U2OS cells infected (MOI 3) with timestamp HSV-1 were fixed 6 hpi and imaged by SIM and deconvolution microscopy. TGN46 immunolabelling was used to identify trans-Golgi network membranes [108]. Dotted outlines denote the cell boundaries. (A) Cells at early stages of infection were identified by the presence of eYFP-ICP0 signal using deconvolution microscopy and by the absence of high gC-mCherry signal using SIM. TGN46+ membranes, which appeared both clustered and dispersed at early stages of infection, are outlined. (B) Cells at late stages of infection were identified by the presence of high gC-mCherry signal using SIM and TGN46+ membranes were widely dispersed in these cells. Boxes (i–vii) and corresponding insets indicate sites of colocalization and adjacent signal between TGN46 and gC-mCherry.
Fig 8.
Remodelling of microtubules during HSV-1 infection.
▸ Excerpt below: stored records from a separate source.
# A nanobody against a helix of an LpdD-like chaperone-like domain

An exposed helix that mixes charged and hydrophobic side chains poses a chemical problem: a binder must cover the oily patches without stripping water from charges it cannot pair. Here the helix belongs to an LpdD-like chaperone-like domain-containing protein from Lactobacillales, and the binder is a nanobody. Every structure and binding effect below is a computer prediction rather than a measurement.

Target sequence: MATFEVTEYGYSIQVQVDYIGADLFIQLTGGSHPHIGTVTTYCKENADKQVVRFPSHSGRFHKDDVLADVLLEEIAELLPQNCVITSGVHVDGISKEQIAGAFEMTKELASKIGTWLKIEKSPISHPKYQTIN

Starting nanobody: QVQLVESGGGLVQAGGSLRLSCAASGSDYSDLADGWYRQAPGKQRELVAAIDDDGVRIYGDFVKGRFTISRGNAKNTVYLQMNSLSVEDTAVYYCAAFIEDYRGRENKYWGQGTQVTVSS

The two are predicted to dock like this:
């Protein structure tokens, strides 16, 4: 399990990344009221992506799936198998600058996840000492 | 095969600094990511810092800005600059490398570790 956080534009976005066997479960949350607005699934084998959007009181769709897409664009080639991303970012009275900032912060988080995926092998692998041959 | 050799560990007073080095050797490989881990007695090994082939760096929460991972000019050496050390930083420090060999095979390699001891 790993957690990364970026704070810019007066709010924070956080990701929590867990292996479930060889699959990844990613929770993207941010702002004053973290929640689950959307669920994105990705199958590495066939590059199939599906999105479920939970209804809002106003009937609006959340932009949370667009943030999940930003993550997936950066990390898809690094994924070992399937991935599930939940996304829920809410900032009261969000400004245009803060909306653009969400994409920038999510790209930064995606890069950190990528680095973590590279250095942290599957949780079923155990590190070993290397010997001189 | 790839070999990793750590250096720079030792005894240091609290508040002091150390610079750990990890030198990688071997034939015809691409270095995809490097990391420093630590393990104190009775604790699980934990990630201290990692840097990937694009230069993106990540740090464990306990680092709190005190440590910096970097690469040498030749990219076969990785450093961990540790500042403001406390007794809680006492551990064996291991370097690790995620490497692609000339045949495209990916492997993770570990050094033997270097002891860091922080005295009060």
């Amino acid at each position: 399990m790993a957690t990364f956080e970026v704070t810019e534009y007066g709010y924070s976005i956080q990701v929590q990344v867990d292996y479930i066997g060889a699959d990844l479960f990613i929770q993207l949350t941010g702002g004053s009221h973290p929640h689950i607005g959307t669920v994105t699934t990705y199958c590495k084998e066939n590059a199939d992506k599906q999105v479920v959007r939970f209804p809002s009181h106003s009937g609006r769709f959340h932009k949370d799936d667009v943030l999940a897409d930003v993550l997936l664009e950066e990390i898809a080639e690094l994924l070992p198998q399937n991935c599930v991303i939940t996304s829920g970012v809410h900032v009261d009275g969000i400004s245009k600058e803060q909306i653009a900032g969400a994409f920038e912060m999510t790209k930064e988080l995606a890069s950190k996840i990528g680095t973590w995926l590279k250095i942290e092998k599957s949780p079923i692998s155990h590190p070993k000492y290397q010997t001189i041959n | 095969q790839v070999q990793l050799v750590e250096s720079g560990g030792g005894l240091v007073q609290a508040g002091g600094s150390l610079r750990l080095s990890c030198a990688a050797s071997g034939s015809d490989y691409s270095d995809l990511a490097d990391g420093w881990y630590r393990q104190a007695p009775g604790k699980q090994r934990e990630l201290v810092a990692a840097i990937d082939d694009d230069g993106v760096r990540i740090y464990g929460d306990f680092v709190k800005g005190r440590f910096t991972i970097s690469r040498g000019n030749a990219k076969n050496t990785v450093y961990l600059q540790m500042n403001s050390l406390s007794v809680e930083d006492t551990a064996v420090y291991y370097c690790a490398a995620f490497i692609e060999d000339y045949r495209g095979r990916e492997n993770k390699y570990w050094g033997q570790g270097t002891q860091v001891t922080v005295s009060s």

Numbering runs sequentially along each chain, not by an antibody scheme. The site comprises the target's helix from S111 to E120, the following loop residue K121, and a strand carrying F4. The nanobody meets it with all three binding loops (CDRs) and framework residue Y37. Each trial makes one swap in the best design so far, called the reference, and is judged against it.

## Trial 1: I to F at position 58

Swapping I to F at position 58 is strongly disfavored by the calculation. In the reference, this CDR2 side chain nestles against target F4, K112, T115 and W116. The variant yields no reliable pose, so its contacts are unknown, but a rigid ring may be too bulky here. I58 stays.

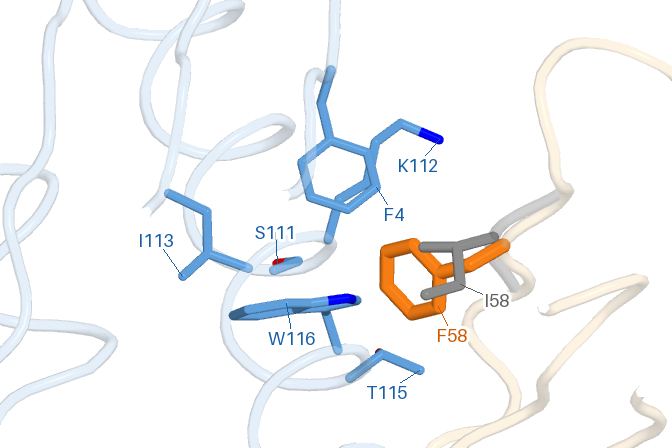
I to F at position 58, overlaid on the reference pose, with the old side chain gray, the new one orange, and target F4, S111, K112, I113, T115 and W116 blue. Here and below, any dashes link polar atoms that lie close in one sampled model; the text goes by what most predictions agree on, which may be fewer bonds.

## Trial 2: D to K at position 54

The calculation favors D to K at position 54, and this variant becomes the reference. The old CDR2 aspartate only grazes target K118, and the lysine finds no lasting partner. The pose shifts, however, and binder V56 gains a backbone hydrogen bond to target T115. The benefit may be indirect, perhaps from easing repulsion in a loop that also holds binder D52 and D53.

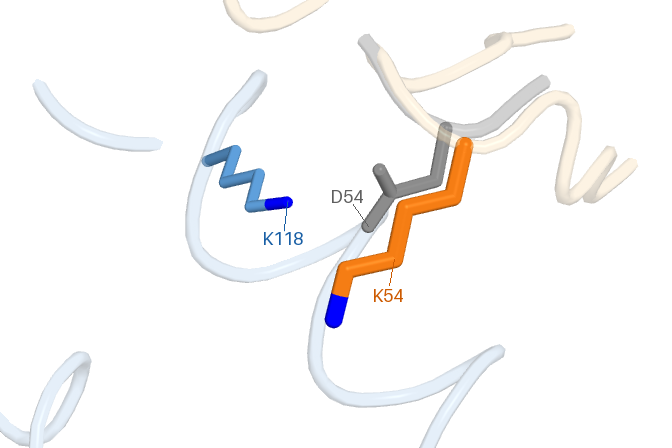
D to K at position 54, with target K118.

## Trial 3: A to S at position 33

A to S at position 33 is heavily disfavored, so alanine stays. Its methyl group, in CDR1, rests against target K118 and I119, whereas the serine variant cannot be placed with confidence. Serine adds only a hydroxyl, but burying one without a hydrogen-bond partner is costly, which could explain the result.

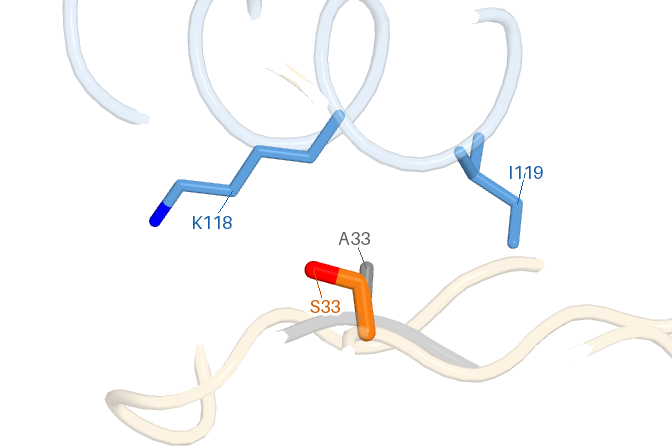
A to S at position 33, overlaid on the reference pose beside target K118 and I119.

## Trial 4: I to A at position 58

U2OS cells infected with timestamp HSV-1 were fixed at indicated times and imaged by confocal microscopy. β-tubulin immunolabelling was used to identify microtubules. Scale bars = 10 μm. Putative microtubule organising centres (MTOCs) are indicated with asterisks (*). (A) Uninfected cells exhibited an outspread microtubule network with long filaments, largely radiating from a putative MTOC. (B) The microtubule network was closely packed in cells at early stages of infection (6 hpi). (C) In cells at late stages of infection (16 hpi), fewer long filaments were observed, the cells lacked noticeable MTOCs, and the network became very closely packed.